Pień ma jedne, ale liście mu rosną z każdego miejsca i jest taki puchaty. Zawsze mówiłam, że ten klon zimą wygląda jak mój pies po kąpieli. Normalnie gruby a po zmoczeniu chudzielec.
Chyba nigdy wcześniej nie pokazywałaś nam tak szerokiej perspektywy. Zawsze podobało mi się to miejsce, ale teraz widać jeszcze lepiej jak bardzo jest niebanalne. Niesamowite!
Nawet w małym ogrodzie który jest tak długo na forum.. można zrobić zdjęcie jakiego nie było
Aż się zawiesiłam.. gdyby nie fotel, to myślałbym, że jestem w jakimś innym ogrodzie. Super ujęcie.. i ta ściana z bluszczem w oddali. Piękne foto
Paula, ja bym nie konserwowała tylko zostawiła żeby się naturalnie starzał. Na takim pniu ma swój domek wiele żyjątek . Jak zakonserwujesz to się wyniosą.

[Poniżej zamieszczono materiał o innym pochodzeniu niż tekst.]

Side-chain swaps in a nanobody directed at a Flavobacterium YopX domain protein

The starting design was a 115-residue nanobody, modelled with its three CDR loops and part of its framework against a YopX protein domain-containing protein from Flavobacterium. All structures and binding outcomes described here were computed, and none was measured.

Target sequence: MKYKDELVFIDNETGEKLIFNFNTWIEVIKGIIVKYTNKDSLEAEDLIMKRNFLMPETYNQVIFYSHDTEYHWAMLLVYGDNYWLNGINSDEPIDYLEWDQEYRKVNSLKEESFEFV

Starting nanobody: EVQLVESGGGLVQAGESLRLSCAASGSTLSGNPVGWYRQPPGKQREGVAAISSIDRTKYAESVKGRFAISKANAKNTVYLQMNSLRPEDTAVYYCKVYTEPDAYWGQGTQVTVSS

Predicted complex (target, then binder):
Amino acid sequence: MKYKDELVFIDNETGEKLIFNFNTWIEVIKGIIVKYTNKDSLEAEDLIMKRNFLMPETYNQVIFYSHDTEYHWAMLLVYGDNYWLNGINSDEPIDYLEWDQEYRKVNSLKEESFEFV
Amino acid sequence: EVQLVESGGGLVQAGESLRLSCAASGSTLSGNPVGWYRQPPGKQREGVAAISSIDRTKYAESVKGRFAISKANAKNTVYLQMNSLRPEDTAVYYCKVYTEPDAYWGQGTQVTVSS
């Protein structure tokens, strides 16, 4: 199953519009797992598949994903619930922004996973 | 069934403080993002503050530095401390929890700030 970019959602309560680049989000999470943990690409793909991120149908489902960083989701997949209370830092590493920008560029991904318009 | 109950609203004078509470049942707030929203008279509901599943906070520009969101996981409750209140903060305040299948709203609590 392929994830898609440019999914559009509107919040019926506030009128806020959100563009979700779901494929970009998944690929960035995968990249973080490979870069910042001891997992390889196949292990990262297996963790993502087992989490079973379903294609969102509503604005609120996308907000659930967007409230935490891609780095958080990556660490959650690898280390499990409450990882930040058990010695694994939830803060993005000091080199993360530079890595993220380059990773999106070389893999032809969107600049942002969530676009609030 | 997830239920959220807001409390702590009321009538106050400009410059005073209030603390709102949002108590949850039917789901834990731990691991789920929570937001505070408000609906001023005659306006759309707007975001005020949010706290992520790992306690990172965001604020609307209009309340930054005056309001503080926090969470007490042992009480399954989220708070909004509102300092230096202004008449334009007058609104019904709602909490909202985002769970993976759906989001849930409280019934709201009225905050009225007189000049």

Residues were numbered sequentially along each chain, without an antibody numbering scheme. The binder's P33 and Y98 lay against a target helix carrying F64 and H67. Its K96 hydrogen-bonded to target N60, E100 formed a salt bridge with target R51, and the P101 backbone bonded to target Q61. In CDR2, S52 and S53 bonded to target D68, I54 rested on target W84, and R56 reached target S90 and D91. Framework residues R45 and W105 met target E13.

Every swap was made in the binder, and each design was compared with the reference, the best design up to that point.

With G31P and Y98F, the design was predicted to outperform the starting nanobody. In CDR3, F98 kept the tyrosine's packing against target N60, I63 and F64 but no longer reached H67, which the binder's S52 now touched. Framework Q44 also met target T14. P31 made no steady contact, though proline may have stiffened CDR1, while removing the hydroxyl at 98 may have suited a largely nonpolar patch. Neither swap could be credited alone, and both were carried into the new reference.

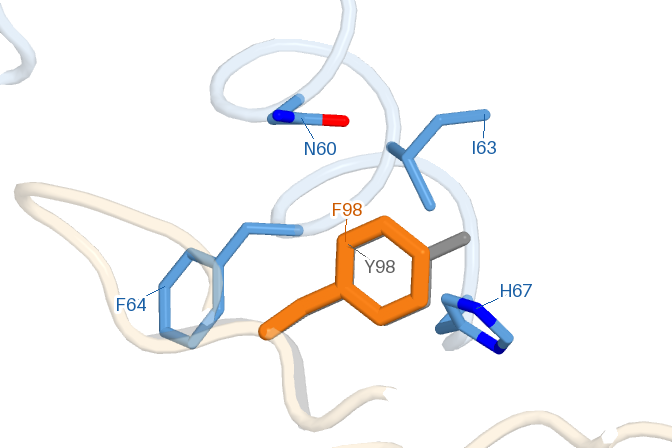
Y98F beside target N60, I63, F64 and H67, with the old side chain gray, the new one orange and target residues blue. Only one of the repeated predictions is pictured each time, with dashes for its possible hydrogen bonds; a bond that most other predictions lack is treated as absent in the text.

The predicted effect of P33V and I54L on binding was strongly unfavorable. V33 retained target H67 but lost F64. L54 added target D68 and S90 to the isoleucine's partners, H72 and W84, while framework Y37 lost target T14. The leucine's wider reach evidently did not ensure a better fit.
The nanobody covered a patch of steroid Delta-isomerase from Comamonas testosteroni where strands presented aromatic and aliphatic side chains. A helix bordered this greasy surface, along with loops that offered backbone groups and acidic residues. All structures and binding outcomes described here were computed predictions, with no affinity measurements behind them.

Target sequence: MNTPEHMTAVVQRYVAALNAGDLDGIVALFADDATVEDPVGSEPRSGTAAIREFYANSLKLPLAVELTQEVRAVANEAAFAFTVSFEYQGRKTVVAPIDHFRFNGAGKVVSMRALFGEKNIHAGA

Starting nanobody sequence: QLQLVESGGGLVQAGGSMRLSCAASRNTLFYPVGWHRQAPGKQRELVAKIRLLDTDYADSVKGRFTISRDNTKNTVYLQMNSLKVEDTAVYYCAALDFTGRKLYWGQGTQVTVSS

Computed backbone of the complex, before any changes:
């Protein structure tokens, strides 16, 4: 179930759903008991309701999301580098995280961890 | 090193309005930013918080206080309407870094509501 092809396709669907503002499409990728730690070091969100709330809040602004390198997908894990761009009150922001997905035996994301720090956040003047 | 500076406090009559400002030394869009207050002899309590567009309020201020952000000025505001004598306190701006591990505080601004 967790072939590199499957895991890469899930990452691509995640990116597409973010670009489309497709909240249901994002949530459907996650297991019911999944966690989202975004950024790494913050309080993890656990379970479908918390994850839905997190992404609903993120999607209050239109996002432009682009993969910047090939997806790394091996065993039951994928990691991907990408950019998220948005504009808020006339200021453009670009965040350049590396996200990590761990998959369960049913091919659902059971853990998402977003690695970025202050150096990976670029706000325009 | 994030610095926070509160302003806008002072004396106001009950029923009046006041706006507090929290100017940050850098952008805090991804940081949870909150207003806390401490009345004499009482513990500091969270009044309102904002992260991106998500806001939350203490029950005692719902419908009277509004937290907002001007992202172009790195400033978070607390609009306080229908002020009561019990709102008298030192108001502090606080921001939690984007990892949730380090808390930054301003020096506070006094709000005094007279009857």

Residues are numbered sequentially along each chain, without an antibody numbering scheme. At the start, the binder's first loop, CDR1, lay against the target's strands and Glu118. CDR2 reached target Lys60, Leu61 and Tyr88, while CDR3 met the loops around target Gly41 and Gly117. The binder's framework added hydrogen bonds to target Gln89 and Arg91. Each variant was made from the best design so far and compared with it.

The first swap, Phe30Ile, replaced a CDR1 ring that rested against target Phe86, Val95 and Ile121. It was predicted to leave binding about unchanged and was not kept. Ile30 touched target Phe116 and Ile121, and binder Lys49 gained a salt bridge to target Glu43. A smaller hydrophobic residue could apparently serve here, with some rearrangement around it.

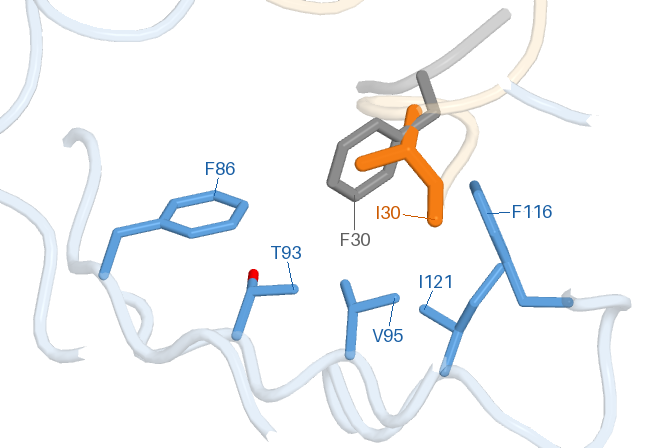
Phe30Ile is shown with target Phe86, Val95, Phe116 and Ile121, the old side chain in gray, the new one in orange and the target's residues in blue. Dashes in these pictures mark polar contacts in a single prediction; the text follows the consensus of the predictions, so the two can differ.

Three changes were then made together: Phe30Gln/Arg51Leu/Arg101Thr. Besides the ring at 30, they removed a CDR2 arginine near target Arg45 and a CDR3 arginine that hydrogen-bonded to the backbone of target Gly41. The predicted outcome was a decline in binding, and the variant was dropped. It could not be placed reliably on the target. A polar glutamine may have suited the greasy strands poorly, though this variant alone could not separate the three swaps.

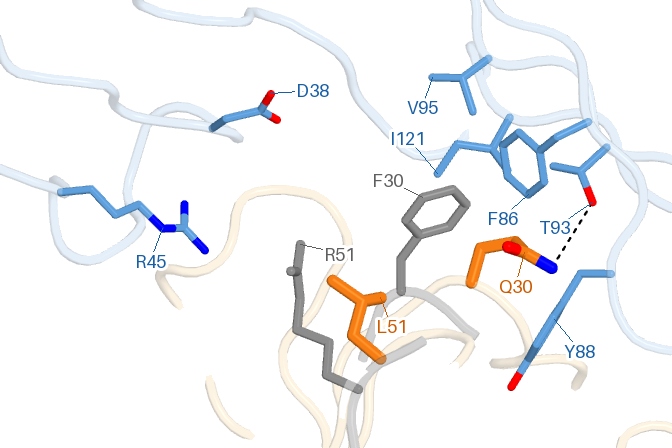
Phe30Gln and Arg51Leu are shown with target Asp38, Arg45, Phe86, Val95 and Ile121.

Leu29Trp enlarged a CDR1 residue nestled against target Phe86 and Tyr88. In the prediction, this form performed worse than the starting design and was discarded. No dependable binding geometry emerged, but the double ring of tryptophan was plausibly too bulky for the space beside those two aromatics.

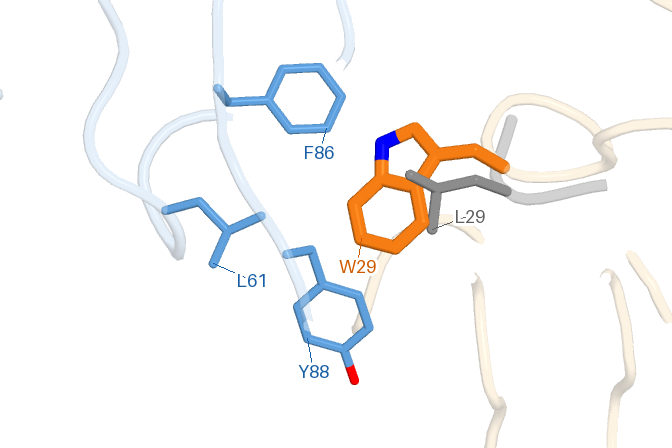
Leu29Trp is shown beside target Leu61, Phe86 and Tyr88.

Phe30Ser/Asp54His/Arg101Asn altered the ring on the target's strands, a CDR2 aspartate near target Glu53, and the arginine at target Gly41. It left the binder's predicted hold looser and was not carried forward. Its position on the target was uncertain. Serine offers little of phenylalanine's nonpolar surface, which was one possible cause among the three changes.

Dominika, super okaz z tego pniaka . Muszę się wybrać do lasu i też coś poszukać
Aniu tak trochę sprowokowana ostatnimi wpisami u Kondzia: Tak się zastanawiam ile musiałabym się cofnąć wstecz, żeby znaleźć mój wpis u ciebie. A jestem w twoim wątku codziennie (o ile internet pozwala), tylko tak cichaczem wędruję. Twój ogród jest cudny i należą mu się ogromne pochwały, tylko..... No właśnie, takie suche "ale wspaniale" za każdym razem nie zawsze jest na miejscu. A jestem na tyle zielona, że trudno podjąć równorzędną dyskusję. Wiem Aniu, że nie dla pochwał czy wpisów innych prowadzisz wątek. Wiem również, że odpowiesz na każde wołanie z prośbą o pomoc czy informację. I to jest cudne.